In paragraph 86 of its Decision, the Committee described what it considered to be the settled and uncontroversial principle that a tribunal may commit an excess of powers not only by purporting to exercise a jurisdiction that it does not possess, but also by failing to exercise a jurisdiction that it in fact does possess. In so doing, the Committee stated that "neither party disputes" this proposition.
39.
It is true, however, that the Respondent - although only in its Memorial, and not in its subsequent written submissions on annulment or during the hearing - made the arguments relating to the issue that are enumerated in paragraph 59 of its Request. The Committee interpreted the Respondent during the oral hearing as - at least - not stressing this argument any longer, but accepts that it was not formally abandoned. As such, the phrase "neither party disputes" could be seen as a clerical or similar error, which in no way affects the merits of the Decision.
40.
Accordingly, and for the sake of accuracy, the first sentence of paragraph 86 of the Decision shall be rectified by the deletion of the words ", and neither party disputes." Respondent’s Request is thus granted in this respect.
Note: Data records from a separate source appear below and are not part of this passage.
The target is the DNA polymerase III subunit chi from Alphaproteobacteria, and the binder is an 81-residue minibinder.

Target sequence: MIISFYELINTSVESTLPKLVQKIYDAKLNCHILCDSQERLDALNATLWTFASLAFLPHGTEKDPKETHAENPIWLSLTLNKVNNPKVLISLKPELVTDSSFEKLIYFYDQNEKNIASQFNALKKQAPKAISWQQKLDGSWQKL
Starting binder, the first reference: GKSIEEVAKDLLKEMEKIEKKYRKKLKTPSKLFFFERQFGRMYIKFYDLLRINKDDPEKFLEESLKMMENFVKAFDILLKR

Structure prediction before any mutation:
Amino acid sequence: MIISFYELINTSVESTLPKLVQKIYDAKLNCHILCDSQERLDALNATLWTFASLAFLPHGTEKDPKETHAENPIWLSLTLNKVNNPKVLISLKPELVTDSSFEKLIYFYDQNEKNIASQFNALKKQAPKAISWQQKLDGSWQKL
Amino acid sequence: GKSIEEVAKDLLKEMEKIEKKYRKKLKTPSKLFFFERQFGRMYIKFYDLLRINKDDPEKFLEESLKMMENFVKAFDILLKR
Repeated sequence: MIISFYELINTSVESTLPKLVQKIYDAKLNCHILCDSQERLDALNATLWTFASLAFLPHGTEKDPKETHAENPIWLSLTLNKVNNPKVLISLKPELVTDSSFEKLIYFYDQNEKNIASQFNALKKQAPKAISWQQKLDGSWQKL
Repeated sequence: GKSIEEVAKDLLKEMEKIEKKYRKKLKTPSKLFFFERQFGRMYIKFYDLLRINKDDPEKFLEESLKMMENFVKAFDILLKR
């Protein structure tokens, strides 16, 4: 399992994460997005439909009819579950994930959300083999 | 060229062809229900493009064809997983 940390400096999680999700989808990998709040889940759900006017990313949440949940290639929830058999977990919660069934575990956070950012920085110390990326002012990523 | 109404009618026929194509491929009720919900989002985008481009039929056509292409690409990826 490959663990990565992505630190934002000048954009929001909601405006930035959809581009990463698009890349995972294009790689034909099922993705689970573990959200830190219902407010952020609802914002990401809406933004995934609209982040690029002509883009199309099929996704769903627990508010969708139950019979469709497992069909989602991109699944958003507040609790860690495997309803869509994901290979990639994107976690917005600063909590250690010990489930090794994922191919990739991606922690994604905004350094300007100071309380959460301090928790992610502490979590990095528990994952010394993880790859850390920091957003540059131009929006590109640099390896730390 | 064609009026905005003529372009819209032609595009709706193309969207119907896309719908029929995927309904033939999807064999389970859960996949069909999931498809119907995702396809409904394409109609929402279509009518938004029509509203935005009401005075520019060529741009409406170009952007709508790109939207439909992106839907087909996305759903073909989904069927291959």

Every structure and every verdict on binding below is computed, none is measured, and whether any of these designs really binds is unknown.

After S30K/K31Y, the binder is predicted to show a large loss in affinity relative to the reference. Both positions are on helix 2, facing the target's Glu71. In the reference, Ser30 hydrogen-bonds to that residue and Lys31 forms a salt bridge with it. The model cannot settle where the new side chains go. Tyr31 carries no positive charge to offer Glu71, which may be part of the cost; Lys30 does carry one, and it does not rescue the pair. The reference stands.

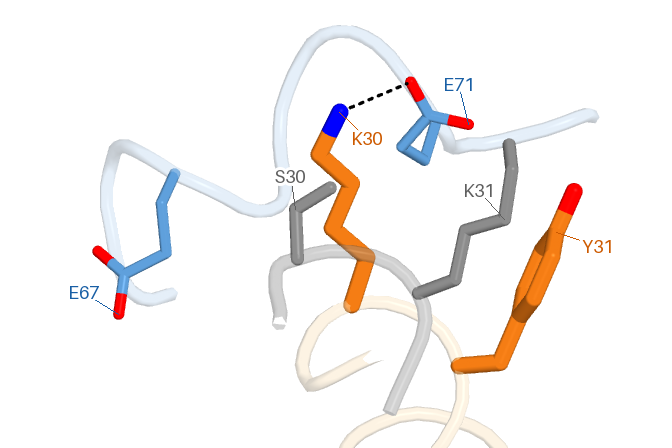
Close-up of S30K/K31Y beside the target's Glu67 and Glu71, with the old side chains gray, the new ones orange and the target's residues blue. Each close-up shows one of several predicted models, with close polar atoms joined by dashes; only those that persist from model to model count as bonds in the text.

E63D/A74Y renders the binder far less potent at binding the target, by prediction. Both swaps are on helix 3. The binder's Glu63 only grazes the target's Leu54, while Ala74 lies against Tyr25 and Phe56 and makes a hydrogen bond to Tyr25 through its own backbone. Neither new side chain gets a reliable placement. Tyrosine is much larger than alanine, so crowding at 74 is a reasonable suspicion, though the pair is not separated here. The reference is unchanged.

(g) Whether the Committee erred in summarizing the arguments of the Respondent in relation to the treatment by the Tribunal of the Tucumán claims (paragraph 93 of the Decision)

41.
As with the majority of its specific requests for rectification, the Respondent has failed to identify, in this particular request, any clerical, arithmetical or similar error susceptible of rectification. Once again, its objective appears to be to have the Committee substantially alter the summary, in paragraph 93 of the Decision, of what it appreciated as the most relevant aspects of the parties’ positions concerning the issue under consideration. It goes without saying that such a summary could obviously be approached in a number of different ways. The important point, however, is that paragraph 93 contains no identifiable error. On the contrary, the Committee is of the opinion that it captures the essence of the Respondent’s submissions, in particular as they were developed in the oral hearings.
42.
For these reasons, this element of Argentina’s Request is denied.

D. COSTS

43.
In its Decision, the Committee determined that "in the light of the importance of the arguments advanced by the parties in connection with this case, [it] considers it appropriate that each party bear its own expenses incurred with respect to this annulment proceeding..." The same cannot, however, be said of the present phase of the proceeding. Indeed, in all but two instances, the Committee has found that the various requests that comprise Respondent’s Request are not only unfounded but inappropriate, consisting essentially of attempts to re-argue substantive elements of the Committee’s Decision.
44.
In the circumstances, the Committee finds that each party shall bear all of its own costs incurred in connection with the Request for Supplementation and Rectification of the Committee’s Decision, but that Argentina shall pay the entirety of the fees and expenses incurred by the Committee in connection with the above-mentioned request of Argentina.

E. DECISION

45.
For the foregoing reasons, the Committee DECIDES:

(a) Respondent’s Request for a supplementary decision is denied;

(b) Respondent’s Requests for rectification are denied, with the exception of the following:

(i) The third sentence of paragraph 72 of the Decision is rectified by the substitution of the word "Claimants" for the word "Respondent",

(ii) The first sentence of paragraph 86 of the Decision is rectified by the deletion of the words and neither party disputes."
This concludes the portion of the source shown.